El Perú tiene 196 municipalidades provinciales y 1,695 distritales. Sin embargo, la población está distribuida de manera muy desigual: más de la mitad de los municipios tiene menos de 5,000 habitantes, 607 tienen menos de 2,000 y apenas 184 concentran el 70% de la población nacional.
Esta fragmentación plantea una pregunta sobre la escala del Estado local: ¿todos los distritos cuentan con suficientes recursos y capacidades para funcionar como gobiernos independientes y prestar servicios de calidad?
Una administración distinta cada pocas cuadras
La división municipal implica que cada gobierno local mantenga su propia estructura administrativa, procedimientos y sistemas. Para ciudadanos y empresas que operan en varios distritos, esto puede significar plataformas, canales de atención y criterios de fiscalización diferentes.
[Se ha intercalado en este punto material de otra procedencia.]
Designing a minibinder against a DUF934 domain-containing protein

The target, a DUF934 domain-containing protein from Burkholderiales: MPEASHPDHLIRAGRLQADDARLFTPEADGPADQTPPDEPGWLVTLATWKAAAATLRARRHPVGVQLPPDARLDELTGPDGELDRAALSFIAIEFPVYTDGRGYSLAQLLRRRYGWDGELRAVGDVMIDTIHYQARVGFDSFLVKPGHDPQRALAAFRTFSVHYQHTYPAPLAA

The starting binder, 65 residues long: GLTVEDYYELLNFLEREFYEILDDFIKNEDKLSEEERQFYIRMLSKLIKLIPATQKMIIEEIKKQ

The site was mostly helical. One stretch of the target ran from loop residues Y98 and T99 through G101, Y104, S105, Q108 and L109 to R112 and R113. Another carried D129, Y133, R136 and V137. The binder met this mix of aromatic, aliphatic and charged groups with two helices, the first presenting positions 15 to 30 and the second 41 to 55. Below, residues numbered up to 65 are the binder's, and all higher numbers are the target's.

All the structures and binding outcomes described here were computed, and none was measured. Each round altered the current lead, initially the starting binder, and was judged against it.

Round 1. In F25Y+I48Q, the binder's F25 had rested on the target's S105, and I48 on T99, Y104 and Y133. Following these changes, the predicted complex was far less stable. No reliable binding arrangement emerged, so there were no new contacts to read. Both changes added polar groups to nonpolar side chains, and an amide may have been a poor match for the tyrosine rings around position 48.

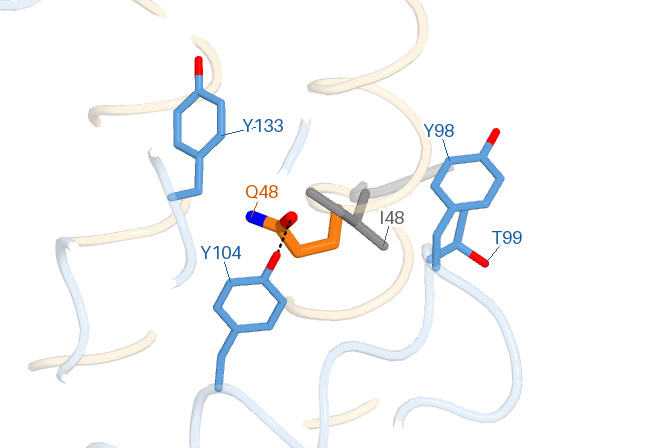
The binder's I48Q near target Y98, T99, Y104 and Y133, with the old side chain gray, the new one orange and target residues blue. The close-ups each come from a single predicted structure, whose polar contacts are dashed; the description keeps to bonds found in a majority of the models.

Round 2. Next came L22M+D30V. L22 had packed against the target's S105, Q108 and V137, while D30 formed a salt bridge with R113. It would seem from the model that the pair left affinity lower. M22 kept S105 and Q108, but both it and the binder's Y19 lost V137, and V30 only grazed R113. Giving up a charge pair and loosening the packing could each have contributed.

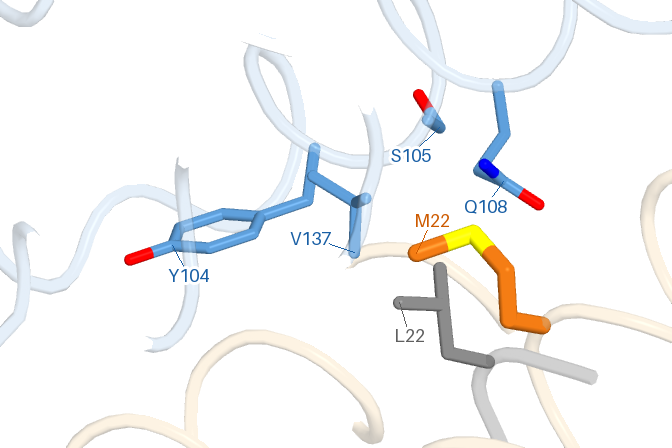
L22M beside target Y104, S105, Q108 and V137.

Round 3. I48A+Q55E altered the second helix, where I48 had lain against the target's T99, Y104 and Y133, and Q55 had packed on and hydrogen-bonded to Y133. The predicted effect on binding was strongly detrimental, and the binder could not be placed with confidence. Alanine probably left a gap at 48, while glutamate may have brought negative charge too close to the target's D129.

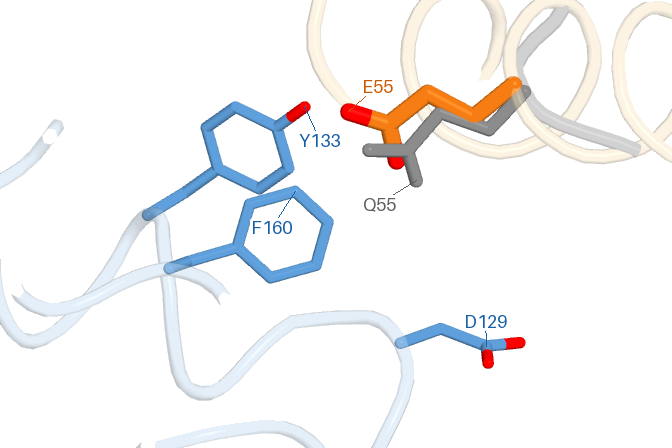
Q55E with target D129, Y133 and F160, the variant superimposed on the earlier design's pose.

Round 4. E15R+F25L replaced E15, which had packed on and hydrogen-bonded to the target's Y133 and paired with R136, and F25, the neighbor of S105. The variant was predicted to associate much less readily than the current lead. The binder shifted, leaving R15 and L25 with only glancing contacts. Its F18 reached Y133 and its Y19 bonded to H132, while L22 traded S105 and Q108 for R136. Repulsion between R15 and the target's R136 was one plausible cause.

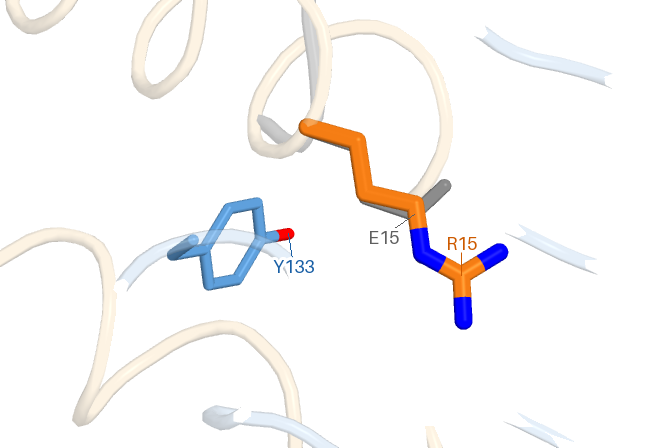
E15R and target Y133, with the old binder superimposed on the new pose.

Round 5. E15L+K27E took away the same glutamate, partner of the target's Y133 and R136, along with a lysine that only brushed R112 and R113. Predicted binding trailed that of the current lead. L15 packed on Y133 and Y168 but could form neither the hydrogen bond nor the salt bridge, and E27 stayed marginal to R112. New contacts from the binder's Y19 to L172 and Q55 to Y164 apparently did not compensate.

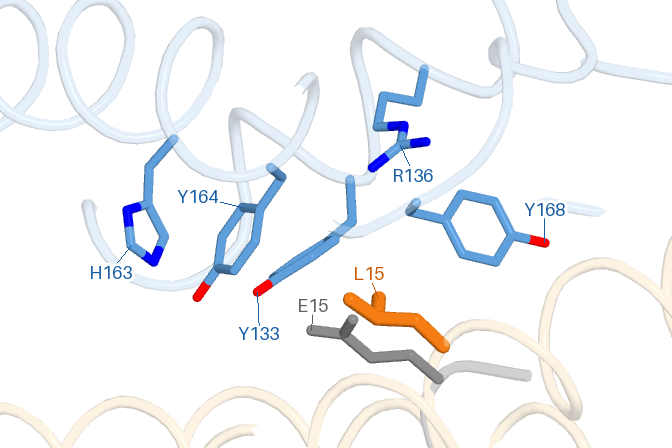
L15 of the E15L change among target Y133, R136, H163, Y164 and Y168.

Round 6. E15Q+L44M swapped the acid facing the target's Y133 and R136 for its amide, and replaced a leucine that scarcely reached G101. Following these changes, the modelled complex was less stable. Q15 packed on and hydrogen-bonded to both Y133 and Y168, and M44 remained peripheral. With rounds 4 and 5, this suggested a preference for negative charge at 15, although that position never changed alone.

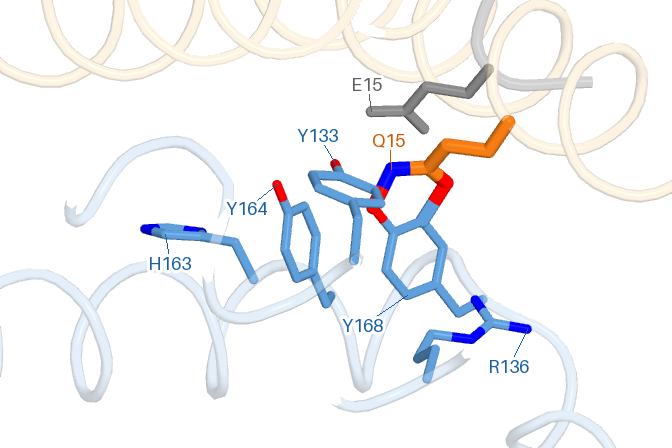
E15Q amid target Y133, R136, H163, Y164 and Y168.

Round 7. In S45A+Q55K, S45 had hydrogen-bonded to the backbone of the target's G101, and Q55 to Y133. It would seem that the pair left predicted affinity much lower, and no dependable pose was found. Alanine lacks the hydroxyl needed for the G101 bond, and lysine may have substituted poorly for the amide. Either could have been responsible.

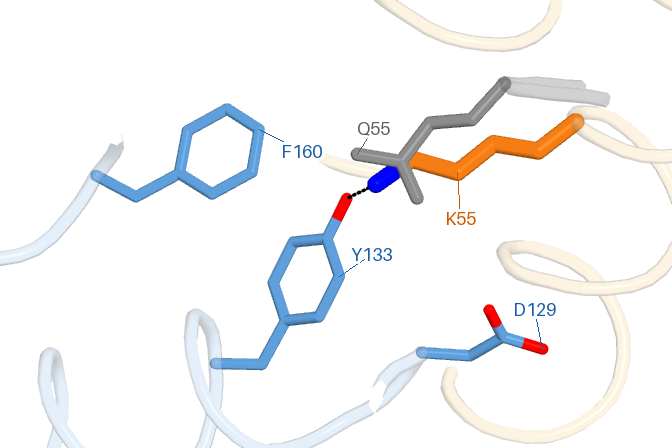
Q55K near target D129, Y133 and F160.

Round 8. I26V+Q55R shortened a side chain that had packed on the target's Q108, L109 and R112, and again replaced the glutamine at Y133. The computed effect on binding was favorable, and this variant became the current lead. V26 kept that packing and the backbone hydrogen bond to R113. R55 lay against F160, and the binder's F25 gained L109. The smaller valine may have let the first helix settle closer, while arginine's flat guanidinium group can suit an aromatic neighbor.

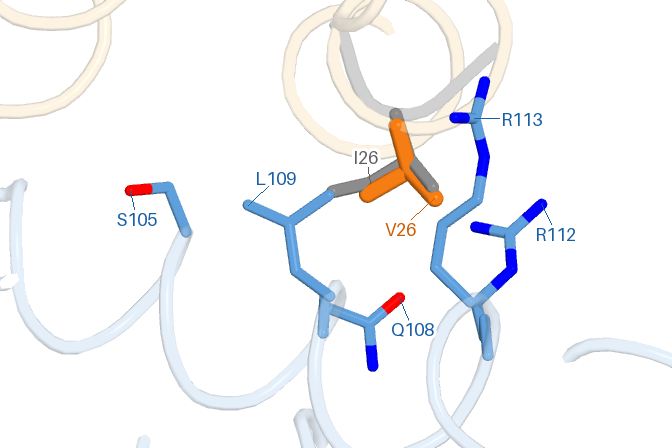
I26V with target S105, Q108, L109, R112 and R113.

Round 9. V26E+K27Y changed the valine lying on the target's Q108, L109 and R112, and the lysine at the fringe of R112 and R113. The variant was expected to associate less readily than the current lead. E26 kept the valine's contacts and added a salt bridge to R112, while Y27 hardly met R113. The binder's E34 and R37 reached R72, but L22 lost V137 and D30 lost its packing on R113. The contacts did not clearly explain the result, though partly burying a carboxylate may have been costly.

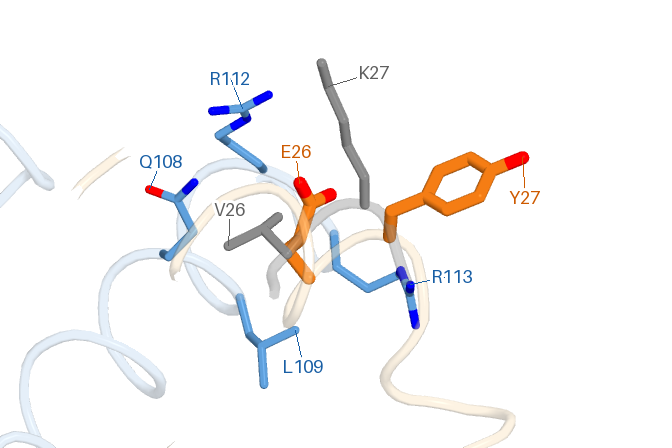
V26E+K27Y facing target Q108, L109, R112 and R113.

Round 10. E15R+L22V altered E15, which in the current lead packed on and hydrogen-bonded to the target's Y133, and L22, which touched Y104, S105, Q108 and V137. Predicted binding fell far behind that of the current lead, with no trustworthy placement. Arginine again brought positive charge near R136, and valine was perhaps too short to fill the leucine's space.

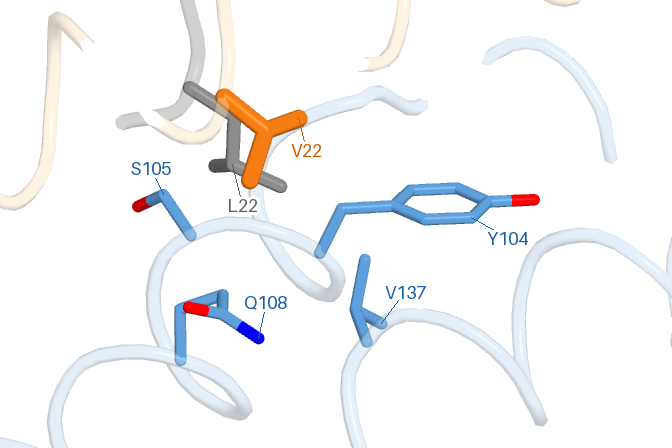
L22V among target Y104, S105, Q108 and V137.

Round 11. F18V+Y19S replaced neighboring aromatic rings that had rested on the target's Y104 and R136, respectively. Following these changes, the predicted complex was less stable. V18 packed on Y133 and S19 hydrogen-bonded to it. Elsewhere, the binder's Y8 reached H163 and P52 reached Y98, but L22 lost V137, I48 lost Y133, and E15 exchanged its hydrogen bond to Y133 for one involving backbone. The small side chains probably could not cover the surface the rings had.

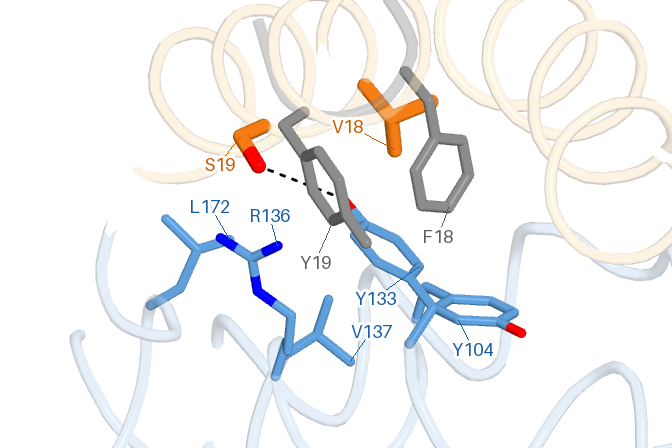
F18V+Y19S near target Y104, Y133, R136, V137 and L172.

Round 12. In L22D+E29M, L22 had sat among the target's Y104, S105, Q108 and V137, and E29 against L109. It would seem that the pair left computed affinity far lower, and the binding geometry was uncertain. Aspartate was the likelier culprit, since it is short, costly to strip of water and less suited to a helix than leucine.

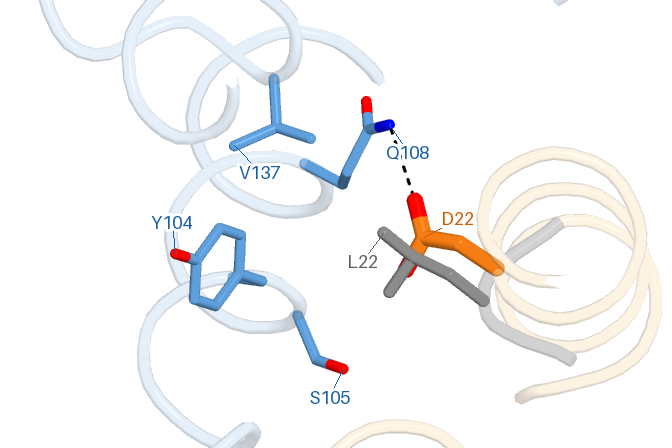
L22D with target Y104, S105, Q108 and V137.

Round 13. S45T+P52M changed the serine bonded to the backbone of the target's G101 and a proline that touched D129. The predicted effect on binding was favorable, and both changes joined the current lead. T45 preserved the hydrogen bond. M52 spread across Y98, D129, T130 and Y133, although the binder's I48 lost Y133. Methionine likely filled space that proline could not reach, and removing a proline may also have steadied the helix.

El problema también aparece en la infraestructura. Una avenida que atraviesa varios distritos puede requerir que cada municipalidad prepare expedientes, contrate obras, movilice maquinaria y supervise por separado. El resultado puede ser una misma vía con distintos estándares de mantenimiento según el distrito por el que atraviesa.
Algo similar ocurre con agua, saneamiento y desarrollo urbano: la infraestructura funciona a escala metropolitana, pero su ejecución puede requerir coordinación entre distintas autoridades.
Descentralización sin suficientes capacidades
La descentralización buscó acercar las decisiones públicas al ciudadano. Desde 2002, el Estado transfirió progresivamente funciones hacia gobiernos regionales y locales, proceso que se aceleró desde 2007.
Sin embargo, parte de esas responsabilidades fue transferida sin que existieran previamente todas las capacidades necesarias para asumirlas. Para 2009, el 39% de las transferencias se había realizado bajo la modalidad de “competencias a desarrollar”, según un estudio de la OCDE.
El resultado fue una combinación compleja: más responsabilidades locales, capacidades técnicas limitadas y competencias que no siempre quedaron claramente delimitadas entre los distintos niveles de gobierno.
¿Fusionar distritos?
Una alternativa que podría entrar en discusión es la integración de municipios vecinos. El Perú ya cuenta con la Ley 29021, que regula la promoción para la fusión de municipios distritales.
Una reforma de este tipo requeriría determinar qué distritos podrían integrarse considerando población, continuidad territorial, recursos, capacidad fiscal y condiciones geográficas. También tendría que cuantificarse cuánto cuesta actualmente mantener estructuras administrativas separadas.
El objetivo, sin embargo, no debería limitarse a reducir el número de municipalidades. La pregunta central es si gobiernos locales con mayor escala podrían compartir equipos técnicos, estandarizar trámites, reducir estructuras duplicadas y ejecutar proyectos de mayor alcance.
Para los contribuyentes, el debate finalmente pasa por determinar qué organización territorial permite mantener al Estado cerca del ciudadano sin multiplicar burocracias que no necesariamente se traducen en mejores servicios.